Calathes averaged 4.8 points as a sophomore, but was coming fast near the end of the season, scoring 14 points in the Atlantic 10 championship game against Xavier. Last season, he averaged 13.9 points and 7.1 rebounds. He set a school record with 38 consecutive free throws.
The kid who grew from 5-10, 109 pounds as a high school freshman to 6-5 as a sophomore, then 6-8 as a junior and, actually grew an inch to 6-11 last summer, has now adjusted to his body. The same all-court skills he learned at 5-11 are still there at 6-11.
"Freshman year, you come in with a big head, cocky, think you are going to start and score 15 points a game," Calathes says.
Then, reality appears. Over time, you get better. Then, with the right amount of dedication, you become a really good player. Calathes has become that player. Midway through his final season, he in the discussion for first-team all-A-10 and Big 5 Player of the Year.
Each day, Calathes talks to his brothers.
With Nick, it's basketball. With John, older by 20 minutes, it's women.
Dee and John Sr. were divorced shortly after Nick was born. They both have remarried and live 5 minutes from each other. They were always there for their boys - sports, activities, trying to find help for their oldest son.
"As a young kid, my parents were just praying that he would live, praying that he wouldn't wake up blind," Pat Calathes says.
It wasn't a straight-line to a solution.
"Sometimes, it would take them like a week-and-a-half to find out what was wrong," John Jr. says. "My whole morale got real low. There were unknowns constantly. Any kind of treatment options, there were certain things that could go wrong. At one south Florida hospital, they said straight-out if they perform the procedure, they would blind me."
The family chose another option. They learned of Dr. L. Dale Lunsford, a neurosurgeon at the University of Pittsburgh Medical School.
Three times in Pittsburgh, John Jr. donned what is called the Gamma Knife, a device that is screwed into the skull for radiation therapy.
"It was like a helmet," he says. "Basically, they had to bolt the helmet down to stabilize my head, so there was no possible way I could move. The things kind of stuck in."
He could not move for 4 hours on three occasions during radiation therapy. Eventually, the therapy worked and he is symptom-free.
He made it back to basketball and played with his twin brother during their senior year of high school. But too much time had passed and too many skills had eroded.

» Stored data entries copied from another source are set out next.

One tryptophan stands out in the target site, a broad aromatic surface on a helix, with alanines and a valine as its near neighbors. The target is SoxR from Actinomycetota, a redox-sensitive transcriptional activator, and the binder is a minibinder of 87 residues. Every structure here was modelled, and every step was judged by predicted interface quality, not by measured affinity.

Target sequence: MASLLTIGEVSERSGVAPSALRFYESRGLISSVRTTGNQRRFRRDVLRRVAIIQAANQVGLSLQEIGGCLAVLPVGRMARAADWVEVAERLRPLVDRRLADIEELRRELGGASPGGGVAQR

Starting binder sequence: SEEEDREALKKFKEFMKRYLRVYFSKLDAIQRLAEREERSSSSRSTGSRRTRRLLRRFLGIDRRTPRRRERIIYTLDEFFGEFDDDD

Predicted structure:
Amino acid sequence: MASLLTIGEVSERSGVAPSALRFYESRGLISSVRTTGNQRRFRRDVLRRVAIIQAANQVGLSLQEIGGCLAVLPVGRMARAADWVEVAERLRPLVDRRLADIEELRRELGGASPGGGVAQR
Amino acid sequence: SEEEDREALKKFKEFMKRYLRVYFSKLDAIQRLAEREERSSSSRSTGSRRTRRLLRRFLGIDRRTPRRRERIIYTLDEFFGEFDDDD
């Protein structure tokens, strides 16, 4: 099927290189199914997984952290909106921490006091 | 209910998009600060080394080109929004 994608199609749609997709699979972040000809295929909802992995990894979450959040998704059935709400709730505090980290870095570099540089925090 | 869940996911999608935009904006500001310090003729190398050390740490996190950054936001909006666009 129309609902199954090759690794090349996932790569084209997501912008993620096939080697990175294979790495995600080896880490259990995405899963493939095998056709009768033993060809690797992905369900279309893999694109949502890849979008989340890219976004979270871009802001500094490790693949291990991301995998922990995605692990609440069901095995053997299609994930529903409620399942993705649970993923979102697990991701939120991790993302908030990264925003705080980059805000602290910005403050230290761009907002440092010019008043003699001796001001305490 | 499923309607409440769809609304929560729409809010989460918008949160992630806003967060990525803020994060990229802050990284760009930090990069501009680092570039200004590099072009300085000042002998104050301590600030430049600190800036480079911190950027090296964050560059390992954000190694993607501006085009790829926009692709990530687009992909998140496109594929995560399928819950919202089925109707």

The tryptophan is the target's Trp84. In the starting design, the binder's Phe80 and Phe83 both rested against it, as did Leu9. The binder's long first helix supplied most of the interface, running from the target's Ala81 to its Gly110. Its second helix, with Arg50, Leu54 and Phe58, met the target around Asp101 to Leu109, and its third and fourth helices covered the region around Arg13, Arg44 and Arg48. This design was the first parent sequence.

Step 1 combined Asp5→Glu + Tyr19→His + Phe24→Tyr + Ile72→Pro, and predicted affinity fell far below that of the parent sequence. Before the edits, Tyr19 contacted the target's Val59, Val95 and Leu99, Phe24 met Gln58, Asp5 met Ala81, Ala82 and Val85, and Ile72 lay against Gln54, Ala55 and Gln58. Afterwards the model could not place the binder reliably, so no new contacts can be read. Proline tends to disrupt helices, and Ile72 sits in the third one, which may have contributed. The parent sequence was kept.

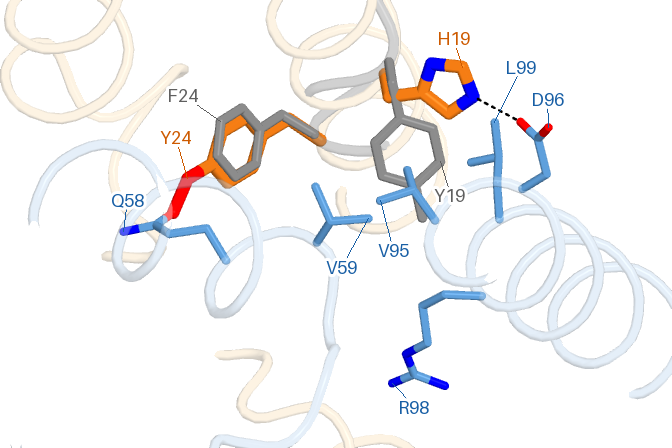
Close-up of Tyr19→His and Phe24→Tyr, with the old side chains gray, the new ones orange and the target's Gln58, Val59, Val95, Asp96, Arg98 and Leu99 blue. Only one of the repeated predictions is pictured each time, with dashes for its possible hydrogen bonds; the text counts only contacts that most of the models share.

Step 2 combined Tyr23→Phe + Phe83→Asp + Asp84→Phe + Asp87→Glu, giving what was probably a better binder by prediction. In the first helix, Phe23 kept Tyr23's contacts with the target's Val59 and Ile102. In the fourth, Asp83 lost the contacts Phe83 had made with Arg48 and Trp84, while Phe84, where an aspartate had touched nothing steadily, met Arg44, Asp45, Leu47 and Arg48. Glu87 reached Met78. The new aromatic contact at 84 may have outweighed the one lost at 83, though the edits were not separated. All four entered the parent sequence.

"No question, there is a sense of what could have been," his father says, "but in his own mind and I think in my mind, I've kind of come to a conclusion that things happen the way they're supposed to happen."
John Jr. got on with his life. He became a certified EMT, a lifeguard, a personal trainer. Now, he is a year away from graduating from Rollins and runs Calathes-McCord Insurance with his mom.
"You would look at him now and never tell anything was wrong ever," his mother says. "He is the strongest of all three . . . He's my inspiration. He's my hero. Whenever I get scared I think about him and what he went through. I have no right."
Now, John Jr. is his mom's partner. They all get to see Nick in Gainesville. They fly to Philadelphia to see Pat.
"Pat and Nicky have no idea what life is all about," Dee says.
John Calathes Jr. knows about life. He is living basketball through his brothers. He is living life every day.